Najee Strickland’s Black Fist Series: Short Film Pt. II will premiere at a red carpet event June 17th at Fourth Bluff Park between Front and Riverside Drive.
“The Black Fist Series started out as a series of paintings I did based on social issues, propaganda, and things that were noticed or not noticed in the media focusing around Blacks and minorities,” says Strickland, 31. “And it expanded from there.
“I still paint, but I do short films out of that. I do podcasts, talks with individuals about their life living in America.”
He believes the devastating June 3rd, 2015 flood in Ghana didn’t get played up by the media. “Media didn’t say much about it. I don’t know if it’s based on minorities or what, but people who are shades darker are looked down on more than anyone else. That’s just with anything. I just wanted to shed a light on that.”
Strickland is also working on a comic book, to be titled either The Chronicles of the Black Fist or The Untold Stories of the Black Fist.

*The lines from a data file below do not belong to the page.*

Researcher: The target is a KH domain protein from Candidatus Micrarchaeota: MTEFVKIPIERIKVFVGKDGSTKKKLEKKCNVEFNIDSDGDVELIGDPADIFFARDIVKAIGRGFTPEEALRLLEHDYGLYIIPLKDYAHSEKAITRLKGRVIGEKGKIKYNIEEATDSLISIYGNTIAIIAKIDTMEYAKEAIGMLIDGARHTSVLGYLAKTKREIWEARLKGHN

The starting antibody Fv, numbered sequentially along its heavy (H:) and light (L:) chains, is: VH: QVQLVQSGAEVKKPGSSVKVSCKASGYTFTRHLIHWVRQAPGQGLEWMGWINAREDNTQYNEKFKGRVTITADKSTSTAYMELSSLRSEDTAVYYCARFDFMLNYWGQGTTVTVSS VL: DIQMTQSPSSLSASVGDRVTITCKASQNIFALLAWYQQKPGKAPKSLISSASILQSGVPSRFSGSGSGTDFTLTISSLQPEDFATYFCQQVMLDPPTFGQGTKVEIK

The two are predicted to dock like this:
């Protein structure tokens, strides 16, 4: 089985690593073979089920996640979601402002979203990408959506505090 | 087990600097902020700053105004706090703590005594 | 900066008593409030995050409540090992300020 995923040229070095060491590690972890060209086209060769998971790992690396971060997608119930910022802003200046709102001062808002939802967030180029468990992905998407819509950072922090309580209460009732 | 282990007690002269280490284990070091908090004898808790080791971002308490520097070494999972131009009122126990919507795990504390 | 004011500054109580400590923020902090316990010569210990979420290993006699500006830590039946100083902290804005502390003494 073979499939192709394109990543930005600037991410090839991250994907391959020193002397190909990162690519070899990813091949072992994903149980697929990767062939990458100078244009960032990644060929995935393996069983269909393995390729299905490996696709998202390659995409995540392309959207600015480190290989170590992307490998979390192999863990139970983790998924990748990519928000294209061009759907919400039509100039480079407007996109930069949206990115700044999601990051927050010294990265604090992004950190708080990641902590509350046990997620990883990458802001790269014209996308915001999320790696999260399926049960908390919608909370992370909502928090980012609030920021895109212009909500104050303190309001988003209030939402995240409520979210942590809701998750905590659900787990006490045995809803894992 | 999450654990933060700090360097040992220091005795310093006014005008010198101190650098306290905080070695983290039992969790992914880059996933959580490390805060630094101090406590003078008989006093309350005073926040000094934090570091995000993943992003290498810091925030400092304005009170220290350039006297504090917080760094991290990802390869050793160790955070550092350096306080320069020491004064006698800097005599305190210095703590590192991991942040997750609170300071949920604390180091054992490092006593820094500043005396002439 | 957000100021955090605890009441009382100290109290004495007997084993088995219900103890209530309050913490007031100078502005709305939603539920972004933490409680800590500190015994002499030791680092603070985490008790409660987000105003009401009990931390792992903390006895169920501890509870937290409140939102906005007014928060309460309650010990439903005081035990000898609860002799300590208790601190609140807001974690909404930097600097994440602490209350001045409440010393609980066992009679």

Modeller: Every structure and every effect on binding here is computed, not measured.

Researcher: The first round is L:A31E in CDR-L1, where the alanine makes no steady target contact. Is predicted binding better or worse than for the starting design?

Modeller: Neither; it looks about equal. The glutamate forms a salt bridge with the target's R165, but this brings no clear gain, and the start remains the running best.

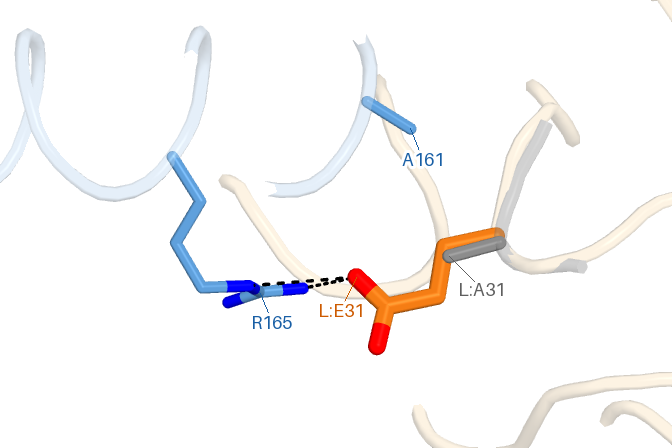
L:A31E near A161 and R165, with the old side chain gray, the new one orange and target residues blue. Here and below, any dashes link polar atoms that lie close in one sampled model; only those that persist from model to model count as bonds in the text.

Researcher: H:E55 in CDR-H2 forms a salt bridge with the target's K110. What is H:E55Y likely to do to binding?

His first Black Fist film, Black Fist Series: Short Film Pt. 1, which was set to his paintings, was released in 2017. “We did that at the Memphis Slim house. It was just about a dad and his child making it through life. Or just going through life.”
Strickland’s latest film, which he made with an ArtsMemphis grant, is “based on a Black male trying to make it in America and express his individuality and creativity. It’s full of zeitgeist based on the Black inferiority complex.”

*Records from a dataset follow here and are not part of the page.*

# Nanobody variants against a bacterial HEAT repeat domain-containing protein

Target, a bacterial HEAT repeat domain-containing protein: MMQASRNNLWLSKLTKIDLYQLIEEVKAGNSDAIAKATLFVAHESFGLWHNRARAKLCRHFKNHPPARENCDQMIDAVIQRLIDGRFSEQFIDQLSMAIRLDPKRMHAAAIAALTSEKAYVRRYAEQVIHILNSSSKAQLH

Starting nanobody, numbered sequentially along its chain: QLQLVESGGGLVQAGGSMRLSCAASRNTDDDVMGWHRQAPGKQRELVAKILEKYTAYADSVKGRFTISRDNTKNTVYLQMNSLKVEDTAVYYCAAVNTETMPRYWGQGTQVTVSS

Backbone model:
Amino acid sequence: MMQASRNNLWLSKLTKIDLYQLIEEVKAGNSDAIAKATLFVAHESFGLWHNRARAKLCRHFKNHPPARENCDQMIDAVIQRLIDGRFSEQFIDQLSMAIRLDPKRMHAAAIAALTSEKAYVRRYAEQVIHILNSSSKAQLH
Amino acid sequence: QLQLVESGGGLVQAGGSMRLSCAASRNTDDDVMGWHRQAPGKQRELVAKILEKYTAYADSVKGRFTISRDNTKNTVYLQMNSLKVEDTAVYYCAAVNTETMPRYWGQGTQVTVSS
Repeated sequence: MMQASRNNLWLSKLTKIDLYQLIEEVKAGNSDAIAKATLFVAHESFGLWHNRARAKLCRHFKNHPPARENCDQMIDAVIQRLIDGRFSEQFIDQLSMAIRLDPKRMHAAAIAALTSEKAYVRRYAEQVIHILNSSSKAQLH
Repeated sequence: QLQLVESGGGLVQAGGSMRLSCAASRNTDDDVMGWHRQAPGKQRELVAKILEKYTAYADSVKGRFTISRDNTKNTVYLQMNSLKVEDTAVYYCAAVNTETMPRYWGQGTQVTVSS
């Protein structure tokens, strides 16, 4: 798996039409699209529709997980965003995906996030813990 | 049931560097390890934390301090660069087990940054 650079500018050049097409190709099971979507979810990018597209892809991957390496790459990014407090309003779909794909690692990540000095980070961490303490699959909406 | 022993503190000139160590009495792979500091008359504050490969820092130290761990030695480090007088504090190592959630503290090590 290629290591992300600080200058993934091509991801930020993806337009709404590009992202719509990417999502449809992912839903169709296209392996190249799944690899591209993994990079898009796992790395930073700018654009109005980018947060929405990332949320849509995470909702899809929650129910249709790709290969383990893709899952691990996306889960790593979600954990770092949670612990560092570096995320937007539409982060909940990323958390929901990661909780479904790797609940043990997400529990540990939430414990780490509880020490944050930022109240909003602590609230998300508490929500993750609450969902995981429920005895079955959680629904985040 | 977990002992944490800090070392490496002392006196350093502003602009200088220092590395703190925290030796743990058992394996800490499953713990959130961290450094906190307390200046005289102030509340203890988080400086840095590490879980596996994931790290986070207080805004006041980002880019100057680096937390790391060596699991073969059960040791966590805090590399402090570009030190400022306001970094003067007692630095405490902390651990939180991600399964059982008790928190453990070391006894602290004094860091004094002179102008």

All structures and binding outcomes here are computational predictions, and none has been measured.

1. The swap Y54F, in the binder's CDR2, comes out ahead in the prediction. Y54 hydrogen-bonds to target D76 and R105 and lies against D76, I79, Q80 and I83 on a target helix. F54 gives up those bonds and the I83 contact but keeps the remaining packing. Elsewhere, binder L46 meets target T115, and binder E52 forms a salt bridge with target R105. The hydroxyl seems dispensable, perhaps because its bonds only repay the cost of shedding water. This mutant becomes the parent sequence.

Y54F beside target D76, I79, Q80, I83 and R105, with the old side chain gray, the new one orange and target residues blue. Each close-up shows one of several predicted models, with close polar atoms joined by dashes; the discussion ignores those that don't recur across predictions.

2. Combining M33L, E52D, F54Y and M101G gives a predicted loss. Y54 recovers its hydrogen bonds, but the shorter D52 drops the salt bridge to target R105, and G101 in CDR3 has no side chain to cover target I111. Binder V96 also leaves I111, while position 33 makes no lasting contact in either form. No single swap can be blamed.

He got “this inferiority complex idea” from Tom Burrell’s book, Brainwashed: Challenging the Myth of Black Inferiority. “It’s like the mindset that Black and minorities think they are lower in society, but they’re really not.”

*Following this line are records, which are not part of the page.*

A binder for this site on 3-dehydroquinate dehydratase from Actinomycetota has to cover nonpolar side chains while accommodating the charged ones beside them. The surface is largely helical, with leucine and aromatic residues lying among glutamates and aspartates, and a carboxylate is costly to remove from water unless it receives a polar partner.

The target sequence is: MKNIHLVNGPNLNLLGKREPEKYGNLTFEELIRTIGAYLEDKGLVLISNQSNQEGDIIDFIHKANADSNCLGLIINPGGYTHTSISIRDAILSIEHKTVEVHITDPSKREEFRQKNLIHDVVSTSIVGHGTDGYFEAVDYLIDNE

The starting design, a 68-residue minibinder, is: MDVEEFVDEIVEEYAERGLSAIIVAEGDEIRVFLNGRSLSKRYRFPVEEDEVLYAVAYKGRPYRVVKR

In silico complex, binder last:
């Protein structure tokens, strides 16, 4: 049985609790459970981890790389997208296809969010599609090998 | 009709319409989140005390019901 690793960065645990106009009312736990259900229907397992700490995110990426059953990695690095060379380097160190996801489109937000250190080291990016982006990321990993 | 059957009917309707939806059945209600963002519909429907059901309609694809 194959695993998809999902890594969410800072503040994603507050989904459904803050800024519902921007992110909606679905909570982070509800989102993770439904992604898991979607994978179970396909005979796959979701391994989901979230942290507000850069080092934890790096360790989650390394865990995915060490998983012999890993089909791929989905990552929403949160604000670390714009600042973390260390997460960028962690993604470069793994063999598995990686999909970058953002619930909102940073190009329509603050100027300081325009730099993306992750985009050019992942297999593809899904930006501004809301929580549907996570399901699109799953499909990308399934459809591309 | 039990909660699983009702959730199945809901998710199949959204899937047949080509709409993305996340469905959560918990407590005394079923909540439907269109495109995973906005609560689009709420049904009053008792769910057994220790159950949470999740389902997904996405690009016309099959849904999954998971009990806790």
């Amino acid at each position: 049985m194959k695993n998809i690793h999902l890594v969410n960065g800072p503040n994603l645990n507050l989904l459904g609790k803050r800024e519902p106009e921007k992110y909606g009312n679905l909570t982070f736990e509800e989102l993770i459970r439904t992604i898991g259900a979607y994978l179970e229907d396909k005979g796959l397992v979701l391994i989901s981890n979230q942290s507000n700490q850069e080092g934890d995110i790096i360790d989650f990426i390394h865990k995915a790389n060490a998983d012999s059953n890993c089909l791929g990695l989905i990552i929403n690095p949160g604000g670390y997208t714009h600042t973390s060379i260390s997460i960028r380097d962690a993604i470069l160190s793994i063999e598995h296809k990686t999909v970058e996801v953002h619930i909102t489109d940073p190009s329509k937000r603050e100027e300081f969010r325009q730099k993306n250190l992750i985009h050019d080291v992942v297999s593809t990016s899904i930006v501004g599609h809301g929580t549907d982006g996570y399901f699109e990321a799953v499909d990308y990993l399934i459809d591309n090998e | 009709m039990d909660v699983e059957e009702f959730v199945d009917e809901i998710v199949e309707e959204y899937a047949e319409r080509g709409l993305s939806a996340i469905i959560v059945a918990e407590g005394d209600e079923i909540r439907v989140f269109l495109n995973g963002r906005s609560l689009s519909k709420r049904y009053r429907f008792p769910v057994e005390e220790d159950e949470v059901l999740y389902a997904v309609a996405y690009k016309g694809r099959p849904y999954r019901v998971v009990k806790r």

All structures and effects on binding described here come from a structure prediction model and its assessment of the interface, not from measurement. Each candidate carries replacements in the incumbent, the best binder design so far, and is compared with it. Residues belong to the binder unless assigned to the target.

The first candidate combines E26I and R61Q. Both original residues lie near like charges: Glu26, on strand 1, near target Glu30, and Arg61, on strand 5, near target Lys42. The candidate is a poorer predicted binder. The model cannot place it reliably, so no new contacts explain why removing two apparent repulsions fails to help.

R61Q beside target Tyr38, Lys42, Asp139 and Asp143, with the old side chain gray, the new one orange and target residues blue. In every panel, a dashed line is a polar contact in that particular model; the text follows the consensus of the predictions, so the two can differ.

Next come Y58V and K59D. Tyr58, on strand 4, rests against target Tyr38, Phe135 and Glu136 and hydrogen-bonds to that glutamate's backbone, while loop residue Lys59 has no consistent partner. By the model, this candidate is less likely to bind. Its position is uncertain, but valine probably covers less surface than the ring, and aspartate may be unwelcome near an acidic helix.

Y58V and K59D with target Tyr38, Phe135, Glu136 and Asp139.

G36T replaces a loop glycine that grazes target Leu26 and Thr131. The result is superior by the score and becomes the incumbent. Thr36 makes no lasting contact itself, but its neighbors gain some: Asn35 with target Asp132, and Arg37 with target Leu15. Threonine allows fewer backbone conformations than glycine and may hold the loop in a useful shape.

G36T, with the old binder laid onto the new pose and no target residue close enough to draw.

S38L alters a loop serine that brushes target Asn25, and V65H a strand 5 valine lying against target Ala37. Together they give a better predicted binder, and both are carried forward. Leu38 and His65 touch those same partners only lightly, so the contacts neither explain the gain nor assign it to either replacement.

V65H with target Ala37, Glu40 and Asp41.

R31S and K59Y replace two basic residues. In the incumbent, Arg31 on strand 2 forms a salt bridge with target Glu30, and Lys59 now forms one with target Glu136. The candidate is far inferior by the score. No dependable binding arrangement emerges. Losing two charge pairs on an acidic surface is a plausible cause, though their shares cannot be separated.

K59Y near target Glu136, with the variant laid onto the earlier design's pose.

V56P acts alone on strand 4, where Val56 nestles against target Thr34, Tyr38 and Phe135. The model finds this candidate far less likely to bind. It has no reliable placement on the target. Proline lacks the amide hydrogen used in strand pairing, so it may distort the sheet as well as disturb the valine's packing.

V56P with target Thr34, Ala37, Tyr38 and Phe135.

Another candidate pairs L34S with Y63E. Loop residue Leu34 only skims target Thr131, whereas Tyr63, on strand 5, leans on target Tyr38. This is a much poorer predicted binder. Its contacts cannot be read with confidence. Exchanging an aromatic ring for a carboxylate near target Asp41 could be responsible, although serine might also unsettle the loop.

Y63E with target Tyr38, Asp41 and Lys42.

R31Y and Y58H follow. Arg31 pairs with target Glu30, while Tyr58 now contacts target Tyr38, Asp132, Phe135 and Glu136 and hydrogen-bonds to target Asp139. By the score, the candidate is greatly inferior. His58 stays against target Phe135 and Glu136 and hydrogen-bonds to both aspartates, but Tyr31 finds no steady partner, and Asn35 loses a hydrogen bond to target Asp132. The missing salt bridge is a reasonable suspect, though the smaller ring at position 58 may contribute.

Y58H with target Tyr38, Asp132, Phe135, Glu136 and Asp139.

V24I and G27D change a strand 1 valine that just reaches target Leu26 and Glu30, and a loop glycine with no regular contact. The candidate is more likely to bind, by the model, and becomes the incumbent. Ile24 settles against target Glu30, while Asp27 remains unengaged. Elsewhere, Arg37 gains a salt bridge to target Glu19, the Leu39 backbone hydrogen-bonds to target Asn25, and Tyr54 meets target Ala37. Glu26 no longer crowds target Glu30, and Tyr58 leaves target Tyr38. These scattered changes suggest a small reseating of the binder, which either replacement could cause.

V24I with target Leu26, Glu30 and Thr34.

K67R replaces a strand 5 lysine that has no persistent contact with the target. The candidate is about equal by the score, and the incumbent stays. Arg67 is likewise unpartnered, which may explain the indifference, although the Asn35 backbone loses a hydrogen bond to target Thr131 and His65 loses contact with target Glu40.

Strickland plays the lead in the movie, directed by Blake Heimbach of HotKey Studios. It opens with Strickland sitting in a classroom, waiting to get his test results from his Emergency Medical Service final exam so he can obtain his license to continue working at his job as a firefighter. He will have to retake the test if he doesn’t get a passing grade. “Then the administrator comes in and sets the results on the table.”
Strickland discovers he failed the exam because he cheated. “I get expelled from the course.”
He goes to his car and “transitions from deep thought to an emotional rage. And it leads him to put two of his fingers up to his head and pulling an imaginary trigger.”
The next scene shows Strickland in deep thought sitting in a chair wearing a bathrobe and socks and watching a stack of television sets. “Some have static on them, some have got something on it.”
But, he says, all of the screens show “different versions of myself.”
The film, which incorporates dance, music, and one of his paintings, stars Strickland’s daughter Londyn Emille and Jeanellette Jones a.k.a. Tbj, or Toothbrush Jesus.
This isn’t the final movie in his Black Fist Series, Strickland says. “There’s going to be one more. I just don’t know when I’m going to do it.”
The premiere, which will be between 7 and 10 p.m., will include performances by Tia ‘Songbird” Henderson and francis, the Truman, and an expressionistic dance by Toothbrush Jesus. A donation of any amount is required for admission.